INPUT RECORDS: Begin

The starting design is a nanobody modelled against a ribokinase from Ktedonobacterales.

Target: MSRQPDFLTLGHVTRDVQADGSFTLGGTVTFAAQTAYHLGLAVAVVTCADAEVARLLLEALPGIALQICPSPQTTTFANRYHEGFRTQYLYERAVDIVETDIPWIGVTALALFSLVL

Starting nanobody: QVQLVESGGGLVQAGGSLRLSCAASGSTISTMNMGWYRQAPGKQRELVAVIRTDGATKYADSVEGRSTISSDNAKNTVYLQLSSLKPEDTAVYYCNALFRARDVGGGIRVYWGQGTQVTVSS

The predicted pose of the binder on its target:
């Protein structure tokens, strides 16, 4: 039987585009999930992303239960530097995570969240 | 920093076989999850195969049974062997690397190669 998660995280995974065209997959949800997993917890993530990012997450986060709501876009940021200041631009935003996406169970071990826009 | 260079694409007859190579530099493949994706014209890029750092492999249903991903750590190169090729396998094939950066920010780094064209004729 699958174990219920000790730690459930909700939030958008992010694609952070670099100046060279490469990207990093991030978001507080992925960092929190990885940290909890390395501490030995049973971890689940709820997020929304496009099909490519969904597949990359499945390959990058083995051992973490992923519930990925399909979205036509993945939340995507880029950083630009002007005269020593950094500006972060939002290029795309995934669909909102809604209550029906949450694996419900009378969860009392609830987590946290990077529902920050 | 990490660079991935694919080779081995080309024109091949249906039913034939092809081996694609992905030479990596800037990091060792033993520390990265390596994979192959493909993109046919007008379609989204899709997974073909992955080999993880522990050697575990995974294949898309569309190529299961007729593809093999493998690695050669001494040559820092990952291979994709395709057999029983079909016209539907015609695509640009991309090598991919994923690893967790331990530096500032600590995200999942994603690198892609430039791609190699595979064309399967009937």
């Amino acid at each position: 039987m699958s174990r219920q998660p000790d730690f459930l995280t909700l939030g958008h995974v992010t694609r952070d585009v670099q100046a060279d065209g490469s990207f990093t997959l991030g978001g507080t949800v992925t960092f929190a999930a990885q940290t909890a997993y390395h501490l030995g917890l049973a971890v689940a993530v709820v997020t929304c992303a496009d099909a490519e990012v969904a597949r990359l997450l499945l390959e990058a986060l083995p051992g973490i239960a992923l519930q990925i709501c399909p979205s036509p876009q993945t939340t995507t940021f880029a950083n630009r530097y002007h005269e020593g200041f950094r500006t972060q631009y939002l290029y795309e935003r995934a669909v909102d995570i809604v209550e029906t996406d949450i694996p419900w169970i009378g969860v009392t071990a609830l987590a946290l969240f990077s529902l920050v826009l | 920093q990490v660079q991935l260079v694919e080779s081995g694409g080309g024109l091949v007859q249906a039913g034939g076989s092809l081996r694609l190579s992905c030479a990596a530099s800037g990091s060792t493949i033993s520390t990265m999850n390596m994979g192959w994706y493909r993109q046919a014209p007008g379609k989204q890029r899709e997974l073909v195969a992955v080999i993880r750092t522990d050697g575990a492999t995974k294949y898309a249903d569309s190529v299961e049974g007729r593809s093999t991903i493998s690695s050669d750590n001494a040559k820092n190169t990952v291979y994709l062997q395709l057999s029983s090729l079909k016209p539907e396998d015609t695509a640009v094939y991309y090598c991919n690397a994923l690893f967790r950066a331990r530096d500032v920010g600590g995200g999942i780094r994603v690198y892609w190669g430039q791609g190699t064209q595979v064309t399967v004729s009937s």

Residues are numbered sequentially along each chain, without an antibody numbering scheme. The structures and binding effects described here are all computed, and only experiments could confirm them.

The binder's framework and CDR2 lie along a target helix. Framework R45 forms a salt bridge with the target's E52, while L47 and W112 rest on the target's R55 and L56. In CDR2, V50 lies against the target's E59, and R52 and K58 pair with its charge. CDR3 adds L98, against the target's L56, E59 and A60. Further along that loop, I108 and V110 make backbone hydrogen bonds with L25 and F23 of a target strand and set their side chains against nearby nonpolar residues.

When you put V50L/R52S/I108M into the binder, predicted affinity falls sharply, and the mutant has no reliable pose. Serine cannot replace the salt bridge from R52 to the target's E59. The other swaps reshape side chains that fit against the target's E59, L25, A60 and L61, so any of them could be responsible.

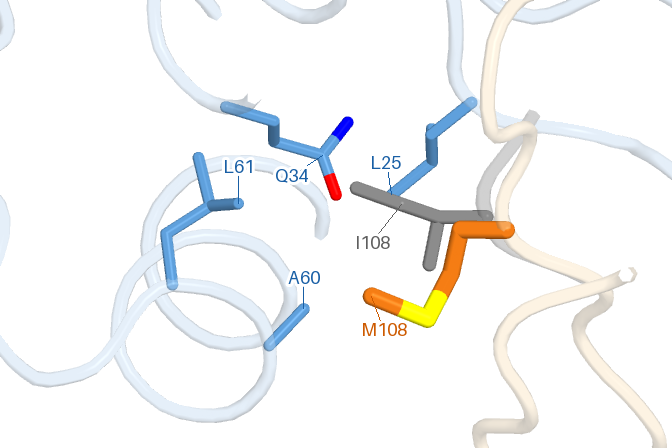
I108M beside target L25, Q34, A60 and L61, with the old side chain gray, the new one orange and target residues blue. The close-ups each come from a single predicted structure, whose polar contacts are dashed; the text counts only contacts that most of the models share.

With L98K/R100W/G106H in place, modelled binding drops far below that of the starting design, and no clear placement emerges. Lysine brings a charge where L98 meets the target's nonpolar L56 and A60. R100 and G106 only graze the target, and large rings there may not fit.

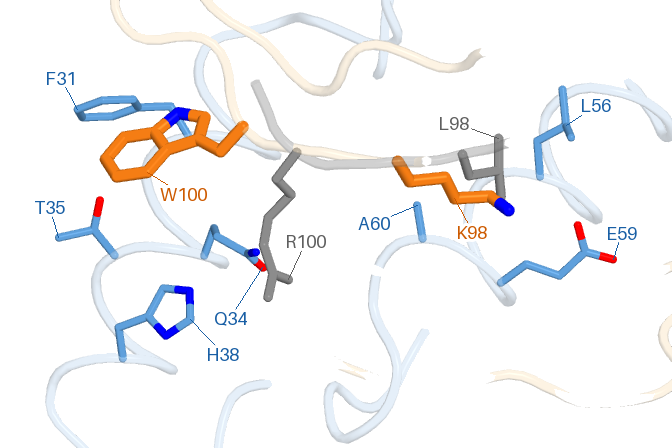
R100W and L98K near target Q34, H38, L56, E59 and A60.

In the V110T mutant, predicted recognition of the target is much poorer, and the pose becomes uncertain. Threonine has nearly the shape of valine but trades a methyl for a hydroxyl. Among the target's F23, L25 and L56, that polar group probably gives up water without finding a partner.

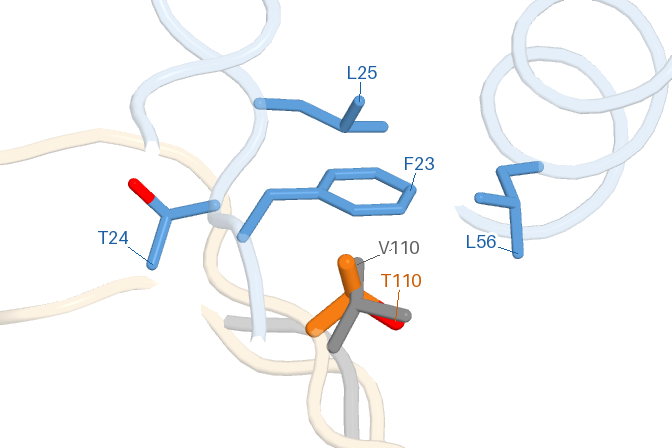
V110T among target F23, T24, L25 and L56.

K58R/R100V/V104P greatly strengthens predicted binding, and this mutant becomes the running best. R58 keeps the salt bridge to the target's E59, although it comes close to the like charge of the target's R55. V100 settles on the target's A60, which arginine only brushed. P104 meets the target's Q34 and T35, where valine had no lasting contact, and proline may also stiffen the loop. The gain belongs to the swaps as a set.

INPUT RECORDS: End

THE PROBLEM :: Word for word, restate all of the material above except its pictures.

OUTPUT FOR THIS EXERCISE ::
The starting design is a nanobody modelled against a ribokinase from Ktedonobacterales.

Target: MSRQPDFLTLGHVTRDVQADGSFTLGGTVTFAAQTAYHLGLAVAVVTCADAEVARLLLEALPGIALQICPSPQTTTFANRYHEGFRTQYLYERAVDIVETDIPWIGVTALALFSLVL

Starting nanobody: QVQLVESGGGLVQAGGSLRLSCAASGSTISTMNMGWYRQAPGKQRELVAVIRTDGATKYADSVEGRSTISSDNAKNTVYLQLSSLKPEDTAVYYCNALFRARDVGGGIRVYWGQGTQVTVSS

The predicted pose of the binder on its target:
């Protein structure tokens, strides 16, 4: 039987585009999930992303239960530097995570969240 | 920093076989999850195969049974062997690397190669 998660995280995974065209997959949800997993917890993530990012997450986060709501876009940021200041631009935003996406169970071990826009 | 260079694409007859190579530099493949994706014209890029750092492999249903991903750590190169090729396998094939950066920010780094064209004729 699958174990219920000790730690459930909700939030958008992010694609952070670099100046060279490469990207990093991030978001507080992925960092929190990885940290909890390395501490030995049973971890689940709820997020929304496009099909490519969904597949990359499945390959990058083995051992973490992923519930990925399909979205036509993945939340995507880029950083630009002007005269020593950094500006972060939002290029795309995934669909909102809604209550029906949450694996419900009378969860009392609830987590946290990077529902920050 | 990490660079991935694919080779081995080309024109091949249906039913034939092809081996694609992905030479990596800037990091060792033993520390990265390596994979192959493909993109046919007008379609989204899709997974073909992955080999993880522990050697575990995974294949898309569309190529299961007729593809093999493998690695050669001494040559820092990952291979994709395709057999029983079909016209539907015609695509640009991309090598991919994923690893967790331990530096500032600590995200999942994603690198892609430039791609190699595979064309399967009937």
């Amino acid at each position: 039987m699958s174990r219920q998660p000790d730690f459930l995280t909700l939030g958008h995974v992010t694609r952070d585009v670099q100046a060279d065209g490469s990207f990093t997959l991030g978001g507080t949800v992925t960092f929190a999930a990885q940290t909890a997993y390395h501490l030995g917890l049973a971890v689940a993530v709820v997020t929304c992303a496009d099909a490519e990012v969904a597949r990359l997450l499945l390959e990058a986060l083995p051992g973490i239960a992923l519930q990925i709501c399909p979205s036509p876009q993945t939340t995507t940021f880029a950083n630009r530097y002007h005269e020593g200041f950094r500006t972060q631009y939002l290029y795309e935003r995934a669909v909102d995570i809604v209550e029906t996406d949450i694996p419900w169970i009378g969860v009392t071990a609830l987590a946290l969240f990077s529902l920050v826009l | 920093q990490v660079q991935l260079v694919e080779s081995g694409g080309g024109l091949v007859q249906a039913g034939g076989s092809l081996r694609l190579s992905c030479a990596a530099s800037g990091s060792t493949i033993s520390t990265m999850n390596m994979g192959w994706y493909r993109q046919a014209p007008g379609k989204q890029r899709e997974l073909v195969a992955v080999i993880r750092t522990d050697g575990a492999t995974k294949y898309a249903d569309s190529v299961e049974g007729r593809s093999t991903i493998s690695s050669d750590n001494a040559k820092n190169t990952v291979y994709l062997q395709l057999s029983s090729l079909k016209p539907e396998d015609t695509a640009v094939y991309y090598c991919n690397a994923l690893f967790r950066a331990r530096d500032v920010g600590g995200g999942i780094r994603v690198y892609w190669g430039q791609g190699t064209q595979v064309t399967v004729s009937s």

Residues are numbered sequentially along each chain, without an antibody numbering scheme. The structures and binding effects described here are all computed, and only experiments could confirm them.

The binder's framework and CDR2 lie along a target helix. Framework R45 forms a salt bridge with the target's E52, while L47 and W112 rest on the target's R55 and L56. In CDR2, V50 lies against the target's E59, and R52 and K58 pair with its charge. CDR3 adds L98, against the target's L56, E59 and A60. Further along that loop, I108 and V110 make backbone hydrogen bonds with L25 and F23 of a target strand and set their side chains against nearby nonpolar residues.

When you put V50L/R52S/I108M into the binder, predicted affinity falls sharply, and the mutant has no reliable pose. Serine cannot replace the salt bridge from R52 to the target's E59. The other swaps reshape side chains that fit against the target's E59, L25, A60 and L61, so any of them could be responsible.

I108M beside target L25, Q34, A60 and L61, with the old side chain gray, the new one orange and target residues blue. The close-ups each come from a single predicted structure, whose polar contacts are dashed; the text counts only contacts that most of the models share.

With L98K/R100W/G106H in place, modelled binding drops far below that of the starting design, and no clear placement emerges. Lysine brings a charge where L98 meets the target's nonpolar L56 and A60. R100 and G106 only graze the target, and large rings there may not fit.

R100W and L98K near target Q34, H38, L56, E59 and A60.

In the V110T mutant, predicted recognition of the target is much poorer, and the pose becomes uncertain. Threonine has nearly the shape of valine but trades a methyl for a hydroxyl. Among the target's F23, L25 and L56, that polar group probably gives up water without finding a partner.

V110T among target F23, T24, L25 and L56.

K58R/R100V/V104P greatly strengthens predicted binding, and this mutant becomes the running best. R58 keeps the salt bridge to the target's E59, although it comes close to the like charge of the target's R55. V100 settles on the target's A60, which arginine only brushed. P104 meets the target's Q34 and T35, where valine had no lasting contact, and proline may also stiffen the loop. The gain belongs to the swaps as a set.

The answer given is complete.